Ciò però non deve tramutarsi in una forma di individualismo, in ambito educativo. Quando per esempio accade qualcosa, magari uno screzio, una difficoltà di rapporto, l’insegnante-educatore (in verità, dovrebbe valere anche per il genitore) in quel contesto si interessa di tutte le persone coinvolte, pur riconoscendo la specificità di ciascuna.

L’attenzione spesso esasperata delle famiglie, invece, finisce per imporre un eccesso di azione. La percezione di un ideale confine della normalità, inteso come vigile buon senso intorno alle situazioni educative, si sta pericolosamente, vertiginosamente abbassando.

A ogni minimo problema, il genitore si espone richiedendo un pronto intervento del docente. E non c’è bisogno della recente cronaca che parla di insegnanti sfregiati, malmenati, insultati, delegittimati in tutti i modi, per ricordare quanto alte siano le pretese di giustizia delle famiglie – in un’ottica appunto individualista, ovvero da lex talionis.

Qui le differenze generazionali si avvertono clamorosamente. Io dunque appartengo a quella fascia di persone che è cresciuto con frasi del genere: “Se la maestra ti ha dato una nota, io prima rincaro la dose, poi ti chiedo spiegazioni”; “Cerca di non litigare mai con nessuno, ma se hai problemi con qualche compagno, arrangiati, non chiedere a me di andarmi a confrontare con gli altri genitori sulle tue cavolate”; “Non alzare mai le mani su nessuno, ma se cominciano gli altri con te, vedi di essere tu quello che le abbassa per ultimo”.

Precetti del genere possono sembrare particolarmente duri, ma non stavano solo a significare che ciascuno ha la sua vita e che è bene tenere anche una certa linea di separazione; alla lunga, dietro a questa consegna di responsabilità, si leggeva anche il segno di fiducia nel fatto che ce la si poteva cavare.
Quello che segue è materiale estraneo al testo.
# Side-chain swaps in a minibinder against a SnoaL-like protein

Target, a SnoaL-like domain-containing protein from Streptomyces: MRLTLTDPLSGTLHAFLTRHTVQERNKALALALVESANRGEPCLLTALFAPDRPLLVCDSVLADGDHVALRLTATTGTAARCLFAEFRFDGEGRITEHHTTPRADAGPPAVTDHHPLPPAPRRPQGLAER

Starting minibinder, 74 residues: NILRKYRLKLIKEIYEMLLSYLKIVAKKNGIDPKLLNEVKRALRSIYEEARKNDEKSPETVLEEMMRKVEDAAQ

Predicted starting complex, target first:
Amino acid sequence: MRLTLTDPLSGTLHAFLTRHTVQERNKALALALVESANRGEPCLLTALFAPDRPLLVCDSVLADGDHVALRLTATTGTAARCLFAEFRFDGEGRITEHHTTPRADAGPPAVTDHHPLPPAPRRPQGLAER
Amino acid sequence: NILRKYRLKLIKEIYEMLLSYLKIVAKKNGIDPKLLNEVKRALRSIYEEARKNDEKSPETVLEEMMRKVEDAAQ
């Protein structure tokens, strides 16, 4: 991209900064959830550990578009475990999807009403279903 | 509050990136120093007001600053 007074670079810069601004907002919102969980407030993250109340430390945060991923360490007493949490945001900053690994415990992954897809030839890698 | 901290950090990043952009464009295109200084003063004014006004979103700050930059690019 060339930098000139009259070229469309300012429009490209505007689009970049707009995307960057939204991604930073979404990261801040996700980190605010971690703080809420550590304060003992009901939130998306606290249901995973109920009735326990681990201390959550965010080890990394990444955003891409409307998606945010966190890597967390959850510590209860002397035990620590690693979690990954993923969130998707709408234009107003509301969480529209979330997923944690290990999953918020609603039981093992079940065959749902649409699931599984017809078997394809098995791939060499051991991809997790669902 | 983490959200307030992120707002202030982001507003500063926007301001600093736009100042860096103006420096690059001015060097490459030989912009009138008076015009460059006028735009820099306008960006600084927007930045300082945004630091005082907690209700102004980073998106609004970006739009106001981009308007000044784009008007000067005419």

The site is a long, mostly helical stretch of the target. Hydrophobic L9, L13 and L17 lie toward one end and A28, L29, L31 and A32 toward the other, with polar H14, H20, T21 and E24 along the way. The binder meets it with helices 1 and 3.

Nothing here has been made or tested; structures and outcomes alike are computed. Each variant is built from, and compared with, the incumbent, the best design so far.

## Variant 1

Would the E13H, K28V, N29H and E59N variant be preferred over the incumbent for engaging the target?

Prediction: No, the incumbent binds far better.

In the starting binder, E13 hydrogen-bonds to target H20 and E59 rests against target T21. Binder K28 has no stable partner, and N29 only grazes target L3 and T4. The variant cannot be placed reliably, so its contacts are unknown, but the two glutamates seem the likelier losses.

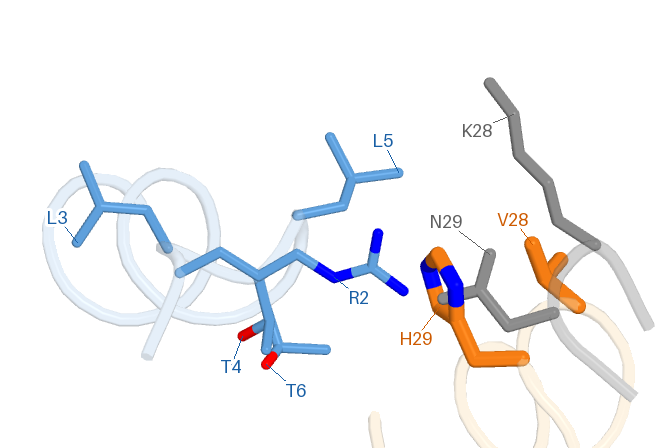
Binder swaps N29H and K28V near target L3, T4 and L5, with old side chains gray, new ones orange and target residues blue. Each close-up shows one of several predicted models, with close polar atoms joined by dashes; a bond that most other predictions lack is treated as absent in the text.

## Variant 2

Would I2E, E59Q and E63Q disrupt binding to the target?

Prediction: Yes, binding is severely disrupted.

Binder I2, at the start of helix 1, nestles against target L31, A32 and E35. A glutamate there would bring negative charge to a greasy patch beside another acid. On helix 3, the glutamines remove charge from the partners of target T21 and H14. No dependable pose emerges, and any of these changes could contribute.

Oggi invece basta qualche minima presa in giro, qualche spintarella, qualche litigio intorno alla palla, perché genitori e psicologi arrivino a chiedere interventi, perché il ragazzo risulta sottoposto a pressioni psicologiche eccessive. È la deriva maternalistica della nostra cultura, senza più padri. Il risultato è la fragilità psicologica estrema dei preadolescenti, che poi si tramuta nell’apatia, nella mancanza di rapporto e lotta durante l’adolescenza.
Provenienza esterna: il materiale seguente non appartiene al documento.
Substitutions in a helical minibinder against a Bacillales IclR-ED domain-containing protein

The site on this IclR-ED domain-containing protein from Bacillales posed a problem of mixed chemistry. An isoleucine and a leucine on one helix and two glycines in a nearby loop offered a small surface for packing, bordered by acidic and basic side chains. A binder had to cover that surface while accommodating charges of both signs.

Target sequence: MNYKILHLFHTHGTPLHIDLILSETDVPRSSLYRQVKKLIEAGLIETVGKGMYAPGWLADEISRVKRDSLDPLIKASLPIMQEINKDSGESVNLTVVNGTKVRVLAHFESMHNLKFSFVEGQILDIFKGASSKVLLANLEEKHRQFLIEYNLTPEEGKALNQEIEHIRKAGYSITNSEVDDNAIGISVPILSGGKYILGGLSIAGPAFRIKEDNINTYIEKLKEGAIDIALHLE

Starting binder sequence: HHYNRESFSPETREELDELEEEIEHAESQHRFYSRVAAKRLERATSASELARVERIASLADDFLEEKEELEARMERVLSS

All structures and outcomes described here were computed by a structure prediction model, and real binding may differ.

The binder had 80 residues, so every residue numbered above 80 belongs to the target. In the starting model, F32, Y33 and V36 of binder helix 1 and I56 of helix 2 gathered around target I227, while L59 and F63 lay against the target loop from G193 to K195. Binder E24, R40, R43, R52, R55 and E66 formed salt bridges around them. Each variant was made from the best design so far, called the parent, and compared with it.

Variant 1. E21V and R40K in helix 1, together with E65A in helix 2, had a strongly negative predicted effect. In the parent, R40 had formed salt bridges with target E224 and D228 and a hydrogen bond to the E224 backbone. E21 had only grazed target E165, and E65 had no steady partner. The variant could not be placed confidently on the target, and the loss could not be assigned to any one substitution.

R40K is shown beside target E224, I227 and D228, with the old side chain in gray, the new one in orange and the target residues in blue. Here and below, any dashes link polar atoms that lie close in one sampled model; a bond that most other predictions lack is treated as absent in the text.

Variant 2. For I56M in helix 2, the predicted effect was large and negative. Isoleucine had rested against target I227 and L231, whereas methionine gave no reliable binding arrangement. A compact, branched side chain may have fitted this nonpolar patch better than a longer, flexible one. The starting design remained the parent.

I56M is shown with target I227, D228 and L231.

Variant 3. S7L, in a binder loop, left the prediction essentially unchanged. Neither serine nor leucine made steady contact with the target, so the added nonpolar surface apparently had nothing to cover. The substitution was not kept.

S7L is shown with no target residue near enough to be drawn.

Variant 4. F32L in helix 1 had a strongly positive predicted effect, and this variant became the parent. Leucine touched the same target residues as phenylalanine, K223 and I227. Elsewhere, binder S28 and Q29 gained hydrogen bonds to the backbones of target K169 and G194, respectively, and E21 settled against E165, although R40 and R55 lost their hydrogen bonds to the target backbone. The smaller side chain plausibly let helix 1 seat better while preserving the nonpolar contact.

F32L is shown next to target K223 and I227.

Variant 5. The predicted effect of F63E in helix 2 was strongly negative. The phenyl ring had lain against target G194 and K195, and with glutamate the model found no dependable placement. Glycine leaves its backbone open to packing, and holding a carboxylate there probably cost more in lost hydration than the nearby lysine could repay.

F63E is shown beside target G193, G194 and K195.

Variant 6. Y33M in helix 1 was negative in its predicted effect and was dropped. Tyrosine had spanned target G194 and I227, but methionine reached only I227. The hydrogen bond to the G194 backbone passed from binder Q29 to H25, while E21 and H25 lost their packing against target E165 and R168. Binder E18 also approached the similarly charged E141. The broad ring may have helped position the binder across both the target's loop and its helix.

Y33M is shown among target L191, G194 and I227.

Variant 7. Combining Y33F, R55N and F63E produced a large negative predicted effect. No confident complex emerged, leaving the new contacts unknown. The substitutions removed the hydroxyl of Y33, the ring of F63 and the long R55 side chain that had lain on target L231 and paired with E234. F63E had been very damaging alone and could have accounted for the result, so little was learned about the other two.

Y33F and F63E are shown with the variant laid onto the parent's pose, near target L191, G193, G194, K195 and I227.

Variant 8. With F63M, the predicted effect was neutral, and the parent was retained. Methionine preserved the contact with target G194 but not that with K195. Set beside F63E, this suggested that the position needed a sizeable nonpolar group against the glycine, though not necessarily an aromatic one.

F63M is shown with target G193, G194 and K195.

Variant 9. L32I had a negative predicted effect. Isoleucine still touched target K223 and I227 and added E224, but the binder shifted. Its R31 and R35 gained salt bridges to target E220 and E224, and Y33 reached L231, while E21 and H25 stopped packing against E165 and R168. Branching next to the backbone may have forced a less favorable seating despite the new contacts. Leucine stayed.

Non ricordo più in quale libro di psicologia ho letto questa storia. Agli inizi della propria carriera da psicologo, l’autore del libro ricordava di un problema piuttosto serio con un paziente che non riusciva a risolvere. Decise di affidarsi all’aiuto del proprio maestro. “Ho un problema…”, e gli spiegò per filo e per segno la faccenda. Il collega più esperto, dopo averlo ascoltato attentamente, sentenziò: “È proprio vero, hai un problema”, e piantò lì l’amico. Il quale, ovviamente, rimase interdetto e risentito dell’episodio, per molto tempo, ma alla fine si trovò ad ammettere che l’inizio della soluzione del problema era partita da lì, da quel riconoscimento, da quella consegna alla normalità dell’eccezionalità di ogni caso.